Çözümü zorlayalım olmazsa oturalım “dadlı dadlı” adayı bölelim gibi, akıllara durgunluk veren bu “yıkım siyaseti”, elbette Kıbrıslı Rum egemen siyasetinin şımarık ve dağınık Anastasiades liderliğinin yarattığı zeminde de ciddi anlamda beslendi. Unutulmaması gerekir ki önemli bir siyasi aktör olan Downer’in adadan ayrılması da aynen bu dönemde oldu.

Sondaj hikayesine girmeyeceğim. Ancak bu konuda yazılan çok önemli yazıların olduğunu da belirtmeden geçmeyeceğim. (http://www.taraf.com.tr/yazilar/cengiz-aktar/kibrista-kritik-zitlasma/31286/)
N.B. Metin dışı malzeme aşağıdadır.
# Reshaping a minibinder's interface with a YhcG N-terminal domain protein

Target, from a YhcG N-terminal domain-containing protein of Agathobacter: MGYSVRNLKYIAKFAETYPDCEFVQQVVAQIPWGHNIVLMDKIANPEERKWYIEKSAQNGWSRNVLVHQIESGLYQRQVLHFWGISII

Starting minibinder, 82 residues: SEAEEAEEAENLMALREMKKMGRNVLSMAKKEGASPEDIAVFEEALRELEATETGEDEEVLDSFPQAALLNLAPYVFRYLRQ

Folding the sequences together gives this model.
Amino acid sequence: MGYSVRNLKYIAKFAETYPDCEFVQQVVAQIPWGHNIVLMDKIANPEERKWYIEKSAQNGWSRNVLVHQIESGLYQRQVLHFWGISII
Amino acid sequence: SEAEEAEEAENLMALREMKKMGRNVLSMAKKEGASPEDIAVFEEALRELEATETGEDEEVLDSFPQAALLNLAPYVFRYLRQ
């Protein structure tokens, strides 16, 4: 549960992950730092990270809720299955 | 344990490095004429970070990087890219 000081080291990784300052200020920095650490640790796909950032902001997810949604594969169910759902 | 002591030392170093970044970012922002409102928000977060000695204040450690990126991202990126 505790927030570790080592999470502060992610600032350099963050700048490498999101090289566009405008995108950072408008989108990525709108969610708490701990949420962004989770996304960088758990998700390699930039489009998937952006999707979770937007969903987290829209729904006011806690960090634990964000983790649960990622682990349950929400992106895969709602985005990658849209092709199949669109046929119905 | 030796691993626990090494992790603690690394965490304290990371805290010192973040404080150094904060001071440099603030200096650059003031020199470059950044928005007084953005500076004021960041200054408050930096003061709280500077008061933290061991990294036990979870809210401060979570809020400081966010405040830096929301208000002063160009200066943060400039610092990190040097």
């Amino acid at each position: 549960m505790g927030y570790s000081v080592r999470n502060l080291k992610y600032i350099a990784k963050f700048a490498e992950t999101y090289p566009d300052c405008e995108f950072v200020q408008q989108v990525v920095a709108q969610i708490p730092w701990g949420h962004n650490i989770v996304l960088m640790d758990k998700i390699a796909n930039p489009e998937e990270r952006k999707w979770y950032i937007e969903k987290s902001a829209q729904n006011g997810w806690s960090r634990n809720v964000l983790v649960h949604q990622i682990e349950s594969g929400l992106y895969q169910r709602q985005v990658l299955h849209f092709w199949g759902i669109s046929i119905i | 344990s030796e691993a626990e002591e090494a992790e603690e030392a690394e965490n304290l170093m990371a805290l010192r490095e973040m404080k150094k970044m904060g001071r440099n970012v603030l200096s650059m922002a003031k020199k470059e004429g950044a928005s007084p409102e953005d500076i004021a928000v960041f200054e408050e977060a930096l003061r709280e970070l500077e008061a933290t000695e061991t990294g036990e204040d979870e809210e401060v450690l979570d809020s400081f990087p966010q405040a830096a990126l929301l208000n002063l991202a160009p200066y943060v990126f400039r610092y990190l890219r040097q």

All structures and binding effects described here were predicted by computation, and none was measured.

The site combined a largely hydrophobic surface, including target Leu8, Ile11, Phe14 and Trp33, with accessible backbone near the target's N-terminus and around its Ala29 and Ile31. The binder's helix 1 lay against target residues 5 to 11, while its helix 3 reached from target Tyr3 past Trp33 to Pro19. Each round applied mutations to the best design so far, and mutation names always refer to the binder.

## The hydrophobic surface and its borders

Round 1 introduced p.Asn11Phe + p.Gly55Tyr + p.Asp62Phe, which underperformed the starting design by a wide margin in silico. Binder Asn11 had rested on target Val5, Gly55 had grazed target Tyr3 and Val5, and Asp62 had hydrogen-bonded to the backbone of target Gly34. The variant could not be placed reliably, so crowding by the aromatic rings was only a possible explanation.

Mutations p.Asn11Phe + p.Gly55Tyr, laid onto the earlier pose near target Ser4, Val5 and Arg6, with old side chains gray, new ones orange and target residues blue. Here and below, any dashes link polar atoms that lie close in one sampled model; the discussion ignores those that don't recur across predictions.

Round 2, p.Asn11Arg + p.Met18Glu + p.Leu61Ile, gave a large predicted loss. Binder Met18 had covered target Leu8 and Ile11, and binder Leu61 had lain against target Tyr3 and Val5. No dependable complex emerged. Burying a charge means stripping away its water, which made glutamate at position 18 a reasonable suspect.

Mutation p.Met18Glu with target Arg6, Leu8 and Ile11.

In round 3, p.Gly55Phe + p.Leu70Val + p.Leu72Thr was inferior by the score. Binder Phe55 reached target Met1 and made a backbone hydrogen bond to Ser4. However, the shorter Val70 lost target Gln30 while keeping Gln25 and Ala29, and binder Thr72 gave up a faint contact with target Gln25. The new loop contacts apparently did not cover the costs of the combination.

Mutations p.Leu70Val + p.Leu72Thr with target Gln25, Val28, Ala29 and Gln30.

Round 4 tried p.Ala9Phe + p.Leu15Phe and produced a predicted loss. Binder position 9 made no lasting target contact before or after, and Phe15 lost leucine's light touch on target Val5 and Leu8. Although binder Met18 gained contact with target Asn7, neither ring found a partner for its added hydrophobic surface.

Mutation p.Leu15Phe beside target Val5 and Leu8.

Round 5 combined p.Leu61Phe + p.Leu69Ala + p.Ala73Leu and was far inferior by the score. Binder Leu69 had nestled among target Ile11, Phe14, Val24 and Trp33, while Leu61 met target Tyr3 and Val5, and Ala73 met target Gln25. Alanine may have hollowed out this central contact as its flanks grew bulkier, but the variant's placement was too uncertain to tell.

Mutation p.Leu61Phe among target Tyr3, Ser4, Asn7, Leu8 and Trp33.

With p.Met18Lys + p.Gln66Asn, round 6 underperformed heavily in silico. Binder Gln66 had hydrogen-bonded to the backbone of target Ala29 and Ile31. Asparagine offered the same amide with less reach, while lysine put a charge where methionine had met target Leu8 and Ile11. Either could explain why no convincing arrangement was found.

Bugün, Türk dış politikasındaki yeni dil ve eylemlilik ne yazık ki Sn. Eroğlu’nun ayrılıkçı siyasetini beslemektedir. Bu siyasi yöntemden ya da stratejiden, çözüme dönük bir çıkış beklemek mümkün değildir. Çözüm Kıbrıslı Rum ve Türk toplumlarına karşılıklı güven verecek bir zemin üzerinden şekillenebilir. Bu tartışılmaz bir konudur.

24 Nisan 2004 tarihi Kıbrıs sorununun yeniden şekillendiği tarih olarak görüp, biz “evet” dedik, Kıbrıslı Rumlar yüzünden olmadı, adayı bölelim noktasına bizi savurmaya çalışan siyasete dikkat. Gücümüz, inancımız ve irademizi dün ötekileştiren, baskı altına alan, ezmeye çalışan çeşitli odaklara basamak olmamalıyız. Eğer uyanmazsak, bu odakların “algı operasyonları” ile Kıbrıs sorununu ve Federal Kıbrıs’ı yok sayma girişimlerinin, önemsizleştirme çabalarının, içinde bulunduğumuz sanal dünyaya hapsolmuşluğun bedelini yine Kıbrıslı Türkler öder. Türkiye’nin gerilime yelken açan dış politikası sürdüğü sürece, Kıbrıslı şahinlerin kanatlanma olasılığı devam eder!

Bunun için son elli yıllık tarihe biraz bakmak yeter.